Mad Hedge Technology Letter
April 15, 2020
Fiat Lux
Featured Trade:
(SOFTBANK’S CRASH AND BURN)
(SOFTBANK VISION FUND)
Mad Hedge Technology Letter
April 15, 2020
Fiat Lux
Featured Trade:
(SOFTBANK’S CRASH AND BURN)
(SOFTBANK VISION FUND)
The bizarre case of Softbank’s emperor has no clothes – its enigmatic CEO Masayoshi Son was heralded as a tech genius who planned to validate his intelligence by throwing money at budding tech companies that were supposed to deliver his investors billions in shareholder value.
It’s now Mr. Market who has the last laugh, as the infamous tech venture fund, smartly named the Vision Fund, bankrolled by Son and Middle Eastern wealth funds, took a turn for the worst with a $16.6 billion loss in the fiscal year that just ended.
Apparently, the vision fund is blind.
How bad is the situation at the “vision” fund?
A fraudulent tech company that sells shared office space owned by Softbank is now suing itself, creating a scenario where WeWork is reliant on Softbank to fund it, yet attacking the hand that is feeding it.
Presiding over a cesspool of conflict of interests, unremarkable business models, inflated egos, and botched management, the vision fund’s greatest success is overpaying for massive loss-making tech companies that sometimes weren’t even tech companies.

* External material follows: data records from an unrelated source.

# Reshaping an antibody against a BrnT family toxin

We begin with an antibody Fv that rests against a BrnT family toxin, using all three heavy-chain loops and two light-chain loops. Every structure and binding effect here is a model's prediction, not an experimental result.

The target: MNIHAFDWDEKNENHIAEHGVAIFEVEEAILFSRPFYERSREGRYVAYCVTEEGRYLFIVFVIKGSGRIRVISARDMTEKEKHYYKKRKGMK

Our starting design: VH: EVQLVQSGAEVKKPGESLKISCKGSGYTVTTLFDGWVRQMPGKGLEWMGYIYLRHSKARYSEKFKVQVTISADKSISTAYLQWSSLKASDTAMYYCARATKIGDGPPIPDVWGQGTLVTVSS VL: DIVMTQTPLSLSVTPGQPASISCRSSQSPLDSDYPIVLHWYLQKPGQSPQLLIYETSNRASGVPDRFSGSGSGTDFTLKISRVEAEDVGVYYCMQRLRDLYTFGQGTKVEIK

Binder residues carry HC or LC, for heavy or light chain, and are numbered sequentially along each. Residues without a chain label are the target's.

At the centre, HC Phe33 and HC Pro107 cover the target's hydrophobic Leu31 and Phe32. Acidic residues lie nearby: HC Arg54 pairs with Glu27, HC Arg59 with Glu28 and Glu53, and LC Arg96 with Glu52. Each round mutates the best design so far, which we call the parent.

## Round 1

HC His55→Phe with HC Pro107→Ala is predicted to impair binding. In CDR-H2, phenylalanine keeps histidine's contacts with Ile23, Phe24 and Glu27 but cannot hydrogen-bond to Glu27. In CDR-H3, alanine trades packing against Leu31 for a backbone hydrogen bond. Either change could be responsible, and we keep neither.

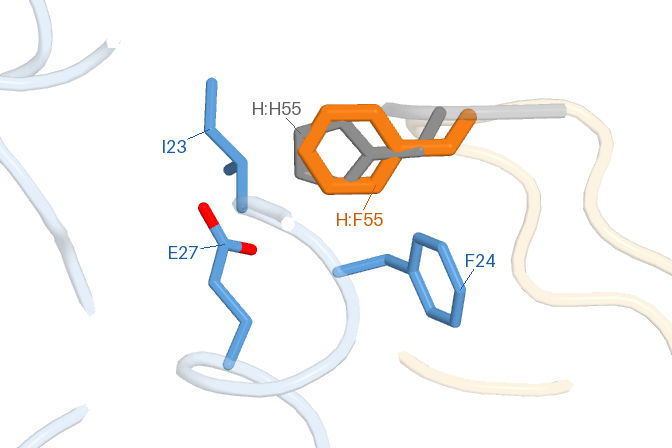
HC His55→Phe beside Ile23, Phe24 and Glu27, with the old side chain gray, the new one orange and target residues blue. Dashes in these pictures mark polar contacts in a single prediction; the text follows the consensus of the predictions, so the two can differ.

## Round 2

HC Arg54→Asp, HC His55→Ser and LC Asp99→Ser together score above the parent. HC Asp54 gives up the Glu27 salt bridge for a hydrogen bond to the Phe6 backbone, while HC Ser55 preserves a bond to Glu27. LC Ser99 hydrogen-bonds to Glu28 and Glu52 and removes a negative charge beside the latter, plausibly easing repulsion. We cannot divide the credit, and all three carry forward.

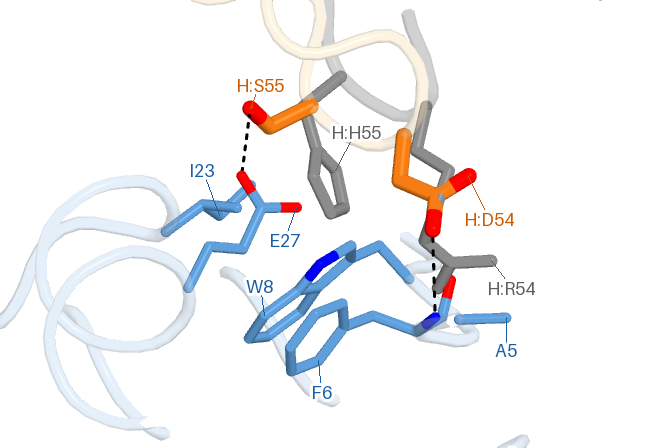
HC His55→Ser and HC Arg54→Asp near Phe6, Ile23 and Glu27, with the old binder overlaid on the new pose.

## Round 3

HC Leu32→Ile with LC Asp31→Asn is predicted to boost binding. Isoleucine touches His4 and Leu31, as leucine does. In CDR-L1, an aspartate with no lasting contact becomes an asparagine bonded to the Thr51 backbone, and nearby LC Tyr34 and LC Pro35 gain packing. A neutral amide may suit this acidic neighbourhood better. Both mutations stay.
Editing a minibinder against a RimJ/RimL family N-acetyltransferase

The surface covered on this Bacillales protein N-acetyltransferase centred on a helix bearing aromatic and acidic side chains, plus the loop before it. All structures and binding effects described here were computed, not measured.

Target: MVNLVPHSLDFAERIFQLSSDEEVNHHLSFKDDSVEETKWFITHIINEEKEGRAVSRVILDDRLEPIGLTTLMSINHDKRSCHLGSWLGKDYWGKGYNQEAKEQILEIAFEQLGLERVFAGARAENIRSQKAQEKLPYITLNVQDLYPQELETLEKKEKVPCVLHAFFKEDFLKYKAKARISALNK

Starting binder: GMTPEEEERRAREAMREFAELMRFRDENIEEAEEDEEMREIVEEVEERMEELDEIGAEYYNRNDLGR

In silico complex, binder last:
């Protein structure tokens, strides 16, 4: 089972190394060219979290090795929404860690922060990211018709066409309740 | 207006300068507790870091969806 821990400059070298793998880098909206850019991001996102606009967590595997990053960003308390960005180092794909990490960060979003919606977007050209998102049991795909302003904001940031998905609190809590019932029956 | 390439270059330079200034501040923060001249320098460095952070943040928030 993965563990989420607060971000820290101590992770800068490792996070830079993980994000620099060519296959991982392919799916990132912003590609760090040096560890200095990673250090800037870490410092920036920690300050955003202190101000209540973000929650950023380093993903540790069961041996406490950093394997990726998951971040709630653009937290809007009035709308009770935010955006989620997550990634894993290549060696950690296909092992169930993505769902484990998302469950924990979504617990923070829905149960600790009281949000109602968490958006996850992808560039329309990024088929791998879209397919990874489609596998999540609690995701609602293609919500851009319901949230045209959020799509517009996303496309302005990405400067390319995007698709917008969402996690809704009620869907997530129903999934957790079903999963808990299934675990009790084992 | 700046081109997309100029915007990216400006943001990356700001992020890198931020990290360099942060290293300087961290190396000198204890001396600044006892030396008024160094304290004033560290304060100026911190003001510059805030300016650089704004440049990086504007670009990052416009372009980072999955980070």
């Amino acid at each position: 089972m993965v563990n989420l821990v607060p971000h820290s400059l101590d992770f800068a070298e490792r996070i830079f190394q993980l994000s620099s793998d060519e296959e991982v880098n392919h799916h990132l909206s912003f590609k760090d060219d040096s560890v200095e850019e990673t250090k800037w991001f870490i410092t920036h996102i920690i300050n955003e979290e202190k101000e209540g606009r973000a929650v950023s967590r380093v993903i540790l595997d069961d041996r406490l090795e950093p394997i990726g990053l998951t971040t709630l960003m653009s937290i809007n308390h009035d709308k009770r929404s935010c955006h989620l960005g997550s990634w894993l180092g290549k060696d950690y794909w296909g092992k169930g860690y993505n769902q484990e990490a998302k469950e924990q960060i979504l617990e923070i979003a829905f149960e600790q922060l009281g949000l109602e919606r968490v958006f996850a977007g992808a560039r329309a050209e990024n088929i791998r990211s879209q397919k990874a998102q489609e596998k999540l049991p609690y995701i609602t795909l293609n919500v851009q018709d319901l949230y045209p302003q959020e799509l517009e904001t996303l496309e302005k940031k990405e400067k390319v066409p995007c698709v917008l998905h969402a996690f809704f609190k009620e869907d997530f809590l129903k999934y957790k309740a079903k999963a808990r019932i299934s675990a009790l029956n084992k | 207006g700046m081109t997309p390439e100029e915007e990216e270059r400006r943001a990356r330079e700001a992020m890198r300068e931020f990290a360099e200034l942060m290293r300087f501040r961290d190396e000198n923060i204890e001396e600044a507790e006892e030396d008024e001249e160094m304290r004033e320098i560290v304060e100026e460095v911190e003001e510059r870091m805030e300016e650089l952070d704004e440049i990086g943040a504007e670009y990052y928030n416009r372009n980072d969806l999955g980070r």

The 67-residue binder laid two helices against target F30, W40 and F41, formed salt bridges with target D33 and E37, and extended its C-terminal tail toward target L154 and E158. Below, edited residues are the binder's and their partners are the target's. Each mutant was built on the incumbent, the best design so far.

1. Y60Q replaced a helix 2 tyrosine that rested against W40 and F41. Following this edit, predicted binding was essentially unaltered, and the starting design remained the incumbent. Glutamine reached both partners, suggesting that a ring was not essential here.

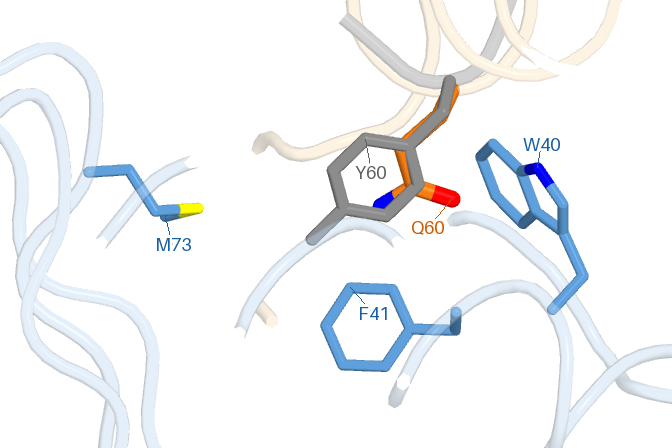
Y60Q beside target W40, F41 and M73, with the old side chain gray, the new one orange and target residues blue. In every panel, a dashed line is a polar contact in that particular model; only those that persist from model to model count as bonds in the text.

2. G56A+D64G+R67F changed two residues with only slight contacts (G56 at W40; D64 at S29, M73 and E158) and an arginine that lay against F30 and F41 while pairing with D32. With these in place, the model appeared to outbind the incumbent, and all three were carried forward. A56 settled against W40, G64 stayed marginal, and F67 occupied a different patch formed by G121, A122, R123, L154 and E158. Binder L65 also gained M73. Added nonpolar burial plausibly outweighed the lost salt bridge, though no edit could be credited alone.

WeWork is the most high-profile casualty of Son’s excesses, but Oyo, the hotel sharing company, also epitomizes the state of Son’s crumbling empire.
Less than a year ago, Son publicly anointed Founder and CEO of Oyo Ritesh Agarwal one of the new up-and-coming tech innovators.
Oyo is the Uber of hotels that, through a reservation website, matches hotel units with paying customers.
Agarwal began working with small hoteliers on service, design and standardized accouterments like bedding and toiletries to draw more travelers. He took a 25% cut of sales.
The online hotel platform expanded ambitiously by recruiting hotel owners and guaranteeing a minimum amount of revenue, essentially doubling down that its online booking system and brand name would attract enough extra cash flow to sustain sales.
In the event that revenue goes to zero because of a pandemic, Oyo would incur abnormally high risk by still being on the hook for the revenue to the hotel operators.
Oyo has since gone back on its guarantee to pay guaranteed revenue streams to hotel operators alienating any potential relationships with hotels in the future.
Agarwal’s brainchild was supposedly poised to become the biggest hotel operator in the world.
Fast forward to today and the situation is nothing short of a disaster.
Oyo has called for a major restructuring, furloughing thousands of employees as it clings on for dear life.
Oyo is just another disastrous instance of the Vision Fund’s toxic array of underperforming assets.
The hotel startup was valued at $10 billion just recently and even though not a zero yet, the company has lost around 70% of its value in one month.
Complicating the pitiful situation, Agarwal borrowed $2 billion to buy back shares in his own creation speculating that Oyo would be able to offload the asset to avid investors.
Agarwal could face an imminent margin call from the banks he borrowed from, setting the stage for Son to bail out another ridiculous sideshow or let it rot like WeWork who is effectively suing Son for not following through with a $3 billion bailout that he is walking away from.
Son promised after WeWork that he wouldn’t bail out any more startups, but the issue now is that the list of eroding companies grows longer and Son’s ability to fund these decrepit companies weakens by the day as business is shut around the world and his balance sheet sours.
Just look around at the lifeless companies that have been put out of their misery such as Brandless Inc., Zume Pizza Inc., and OneWeb just filed for bankruptcy.
I double down that no tech firm will be able to go public in 2020, and the rotten apples under Son’s leadership are now being inspected for exactly how rotten each apple is.
Tech investors should take this cue to find higher ground in the form of iron-clad balance sheets, positive cash flow, and unmistakable intellectual property.
If you can slip in a recurring subscription model in the equation, then that is the cherry on top of the chocolate sundae.
Park money in the corona tech stocks of DocuSign (DOCU), Zoom Video Communications, Inc. (ZM), Amazon (AMZN), Netflix (NFLX) and Microsoft (MSFT), then grab some popcorn to watch how Son’s portfolio blows up in dramatic fashion.